Serbia’s health minister has banned queer people from donating eggs for artificial insemination. The decidedly anti-LGBTQ policy went into effect shortly after the Eastern European nation’s lesbian primary minister, Ana Brnabic, had a child through the same means.
Radio Free Europe reported on the decidedly contrary position from the administration, noting that since Serbia also bans LGBTQ parents from adopting children, the decree “effectively bans same-sex couples from having children” in Serbia.
Brnabic’s office announced in Feburary that partner Milica Djurdjic had given birth to Igor, the couple’s first child. The prime minister at the time stressed the history-making significance of the birth.

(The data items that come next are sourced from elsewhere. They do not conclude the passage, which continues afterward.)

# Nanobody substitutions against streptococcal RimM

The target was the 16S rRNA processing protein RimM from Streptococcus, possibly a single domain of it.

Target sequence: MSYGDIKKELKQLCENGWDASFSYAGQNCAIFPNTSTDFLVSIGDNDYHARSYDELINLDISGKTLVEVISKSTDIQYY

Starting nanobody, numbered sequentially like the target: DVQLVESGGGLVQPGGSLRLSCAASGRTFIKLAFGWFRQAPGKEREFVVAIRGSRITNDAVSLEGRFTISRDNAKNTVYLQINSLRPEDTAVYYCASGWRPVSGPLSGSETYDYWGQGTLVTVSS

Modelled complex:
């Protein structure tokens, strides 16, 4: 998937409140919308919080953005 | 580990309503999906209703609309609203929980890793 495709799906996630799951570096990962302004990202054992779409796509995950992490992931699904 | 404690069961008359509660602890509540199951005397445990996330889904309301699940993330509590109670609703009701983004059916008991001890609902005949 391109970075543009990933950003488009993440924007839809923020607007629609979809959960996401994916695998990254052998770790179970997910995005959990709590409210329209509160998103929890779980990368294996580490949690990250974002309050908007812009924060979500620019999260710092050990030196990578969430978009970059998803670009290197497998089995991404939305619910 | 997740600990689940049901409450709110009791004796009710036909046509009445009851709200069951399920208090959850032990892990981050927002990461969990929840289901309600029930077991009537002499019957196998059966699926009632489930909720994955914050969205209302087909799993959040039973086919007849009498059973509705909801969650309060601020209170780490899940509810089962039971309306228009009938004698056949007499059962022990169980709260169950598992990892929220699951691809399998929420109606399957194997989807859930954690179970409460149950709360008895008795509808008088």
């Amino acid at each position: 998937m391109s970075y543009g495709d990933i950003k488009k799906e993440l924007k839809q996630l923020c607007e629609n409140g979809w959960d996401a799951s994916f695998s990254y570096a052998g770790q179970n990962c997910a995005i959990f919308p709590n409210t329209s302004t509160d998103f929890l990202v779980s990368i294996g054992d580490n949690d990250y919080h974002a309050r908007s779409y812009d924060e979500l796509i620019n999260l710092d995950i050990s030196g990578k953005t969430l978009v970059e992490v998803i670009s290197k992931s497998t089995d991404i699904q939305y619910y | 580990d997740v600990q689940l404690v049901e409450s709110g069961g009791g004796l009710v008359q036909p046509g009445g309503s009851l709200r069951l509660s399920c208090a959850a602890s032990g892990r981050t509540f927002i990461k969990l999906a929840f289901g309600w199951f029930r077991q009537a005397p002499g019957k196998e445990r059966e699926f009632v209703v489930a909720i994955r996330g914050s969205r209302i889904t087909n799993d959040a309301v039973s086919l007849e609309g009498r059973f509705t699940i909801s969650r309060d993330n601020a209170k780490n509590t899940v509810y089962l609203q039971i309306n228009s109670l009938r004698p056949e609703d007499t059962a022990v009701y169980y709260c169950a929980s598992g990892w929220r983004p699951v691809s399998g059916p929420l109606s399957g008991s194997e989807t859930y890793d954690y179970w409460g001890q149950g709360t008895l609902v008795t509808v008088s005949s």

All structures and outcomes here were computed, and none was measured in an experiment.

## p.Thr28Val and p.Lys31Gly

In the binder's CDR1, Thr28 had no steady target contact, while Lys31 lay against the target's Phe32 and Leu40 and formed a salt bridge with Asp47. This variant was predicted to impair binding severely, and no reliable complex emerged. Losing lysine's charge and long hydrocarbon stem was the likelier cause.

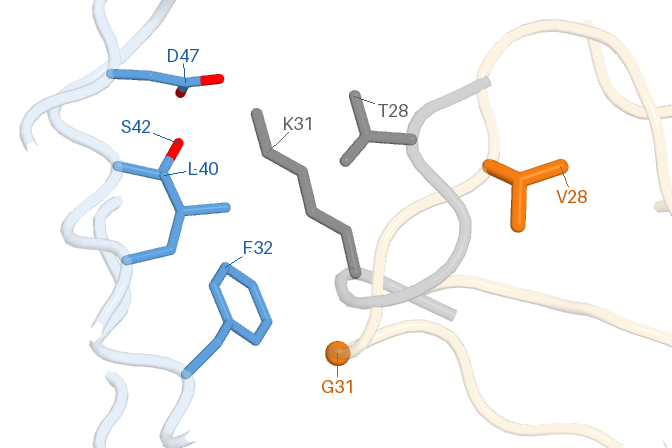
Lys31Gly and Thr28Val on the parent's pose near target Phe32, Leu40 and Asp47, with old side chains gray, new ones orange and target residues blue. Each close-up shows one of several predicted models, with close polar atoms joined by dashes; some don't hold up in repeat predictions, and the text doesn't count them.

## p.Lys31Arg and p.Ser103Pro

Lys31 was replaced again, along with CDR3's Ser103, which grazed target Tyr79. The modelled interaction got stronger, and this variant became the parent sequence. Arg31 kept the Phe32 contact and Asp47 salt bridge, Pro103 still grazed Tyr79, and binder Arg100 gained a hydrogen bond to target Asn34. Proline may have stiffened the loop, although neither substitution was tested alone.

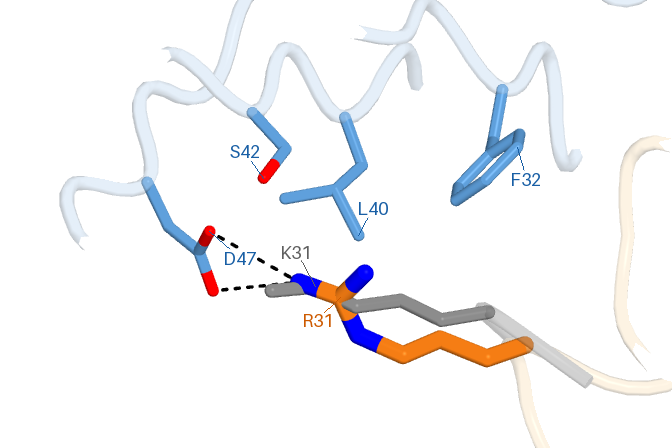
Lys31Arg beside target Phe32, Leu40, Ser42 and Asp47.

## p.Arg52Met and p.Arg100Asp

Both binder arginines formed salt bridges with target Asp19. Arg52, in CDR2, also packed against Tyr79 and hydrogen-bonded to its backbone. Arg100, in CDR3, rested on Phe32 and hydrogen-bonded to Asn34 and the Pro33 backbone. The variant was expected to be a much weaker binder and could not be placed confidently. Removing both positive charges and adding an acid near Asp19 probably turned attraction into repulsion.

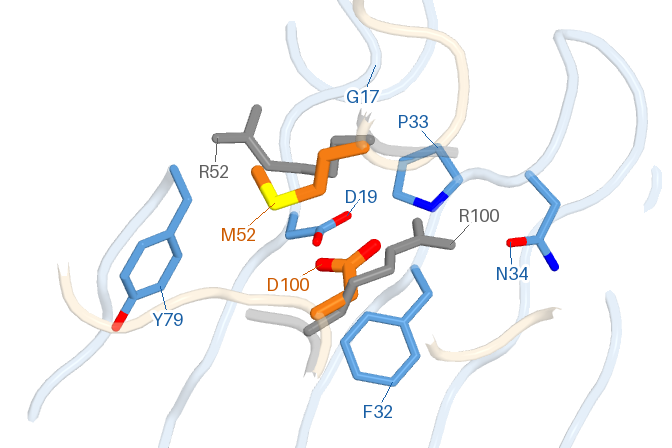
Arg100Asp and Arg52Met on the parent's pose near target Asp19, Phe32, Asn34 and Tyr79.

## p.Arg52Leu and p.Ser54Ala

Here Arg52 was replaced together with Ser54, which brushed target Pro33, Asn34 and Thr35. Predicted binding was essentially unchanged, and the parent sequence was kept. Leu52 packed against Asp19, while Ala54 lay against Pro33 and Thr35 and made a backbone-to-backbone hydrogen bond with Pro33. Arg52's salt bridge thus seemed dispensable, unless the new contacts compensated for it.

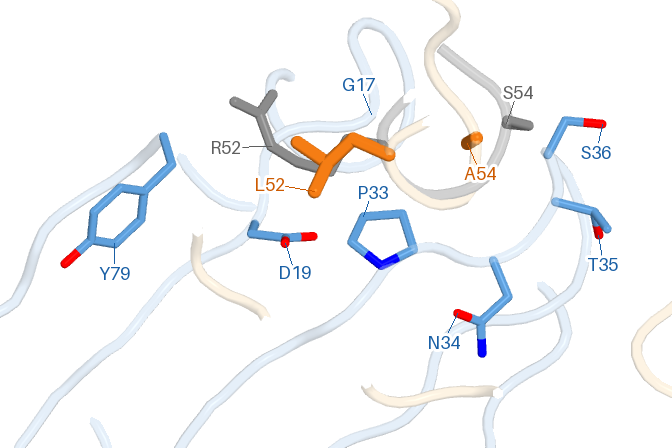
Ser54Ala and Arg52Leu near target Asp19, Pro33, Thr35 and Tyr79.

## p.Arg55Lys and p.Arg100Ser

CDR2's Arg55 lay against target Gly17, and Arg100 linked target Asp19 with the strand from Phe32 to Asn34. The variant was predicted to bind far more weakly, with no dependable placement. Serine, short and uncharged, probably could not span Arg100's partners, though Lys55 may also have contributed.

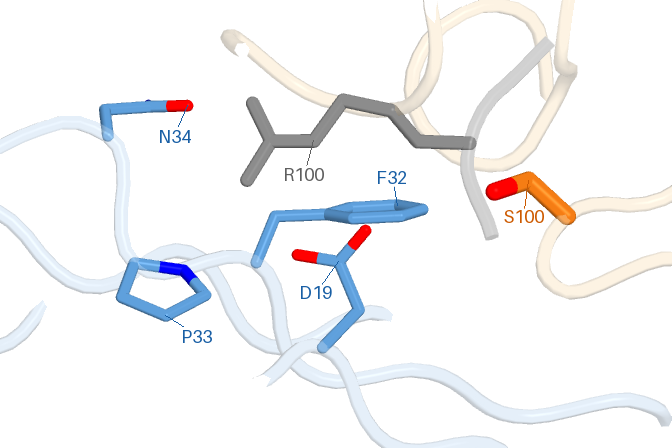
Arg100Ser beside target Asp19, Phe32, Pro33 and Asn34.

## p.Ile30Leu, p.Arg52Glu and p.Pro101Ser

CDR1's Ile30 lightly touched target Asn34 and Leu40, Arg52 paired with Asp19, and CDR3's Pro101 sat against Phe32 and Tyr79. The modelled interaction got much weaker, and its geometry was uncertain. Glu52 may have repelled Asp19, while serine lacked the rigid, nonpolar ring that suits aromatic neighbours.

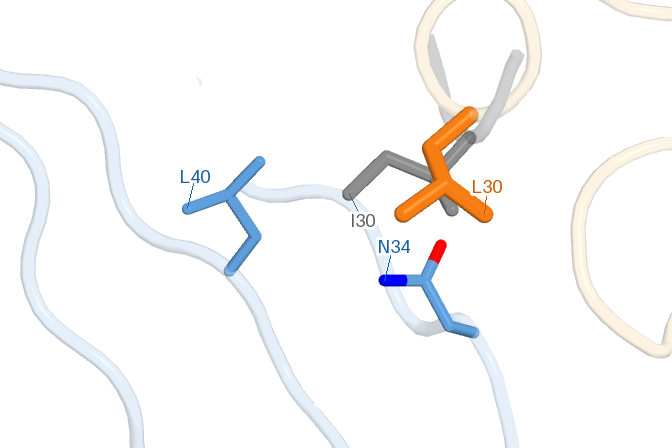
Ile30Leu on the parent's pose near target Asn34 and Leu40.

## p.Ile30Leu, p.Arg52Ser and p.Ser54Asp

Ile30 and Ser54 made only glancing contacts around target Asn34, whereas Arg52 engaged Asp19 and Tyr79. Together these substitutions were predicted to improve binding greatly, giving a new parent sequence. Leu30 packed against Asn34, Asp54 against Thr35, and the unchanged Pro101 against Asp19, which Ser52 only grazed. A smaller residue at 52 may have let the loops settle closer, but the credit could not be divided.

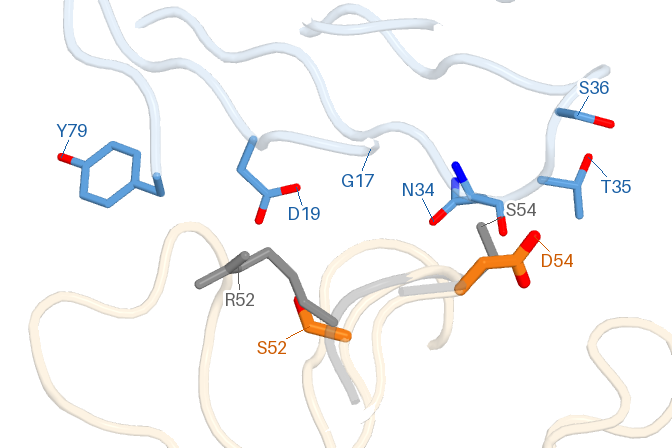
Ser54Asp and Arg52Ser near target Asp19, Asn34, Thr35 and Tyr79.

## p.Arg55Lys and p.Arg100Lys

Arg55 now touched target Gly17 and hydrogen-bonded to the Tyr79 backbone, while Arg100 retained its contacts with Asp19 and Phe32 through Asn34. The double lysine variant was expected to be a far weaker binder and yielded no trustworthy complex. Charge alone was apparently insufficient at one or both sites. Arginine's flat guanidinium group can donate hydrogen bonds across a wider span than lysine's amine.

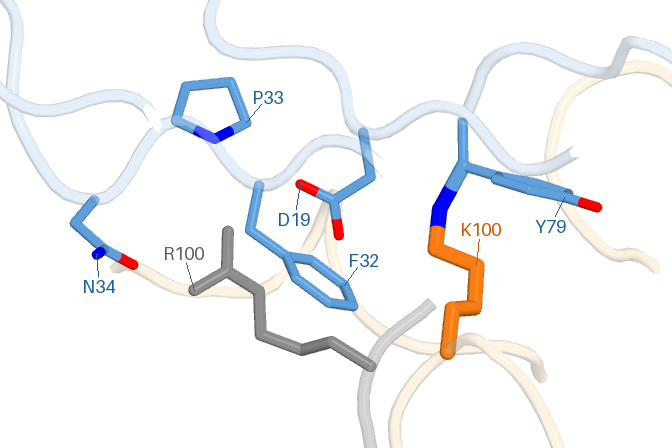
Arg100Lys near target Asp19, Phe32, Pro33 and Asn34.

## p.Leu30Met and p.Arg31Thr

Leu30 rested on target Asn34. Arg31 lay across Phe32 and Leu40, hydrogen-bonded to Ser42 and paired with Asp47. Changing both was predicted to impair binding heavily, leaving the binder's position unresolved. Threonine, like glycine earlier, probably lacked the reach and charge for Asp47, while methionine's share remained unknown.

"Ana Brnabic is one of the first prime ministers whose partner has given birth while in office ... and the first in the world in a same-sex couple,” read an official statement from the prime minister’s office.
The child was conceived through in vitro fertilization, which Djurdjic underwent outside the country, according to Radio Free Europe.
But within a month of the birth, Health Minister Zlatibor Loncar unrolled a policy prohibiting any individual who had “homosexual relations during the past five years” from donating reproductive cells for a similar procedure.
Dragoslava Barzut, executive director of the LGBTQ advocacy group De Se Zna!, argues the new administration policy violates Serbian individuals’ human rights.
"This bylaw violates the Law on the Prohibition of Discrimination as well as the Constitution of the Republic of Serbia" that was adopted in 2006,” Barzut told Radio Free Europe. "It is not in line with other legal documents and other laws. Therefore, it should be revised."
Loncar was able to sign the decree into law himself, but it must undergo review by Serbia’s equality commissioner, and may yet see repeal.
Brnabic herself has yet to weigh in on the issue publicly.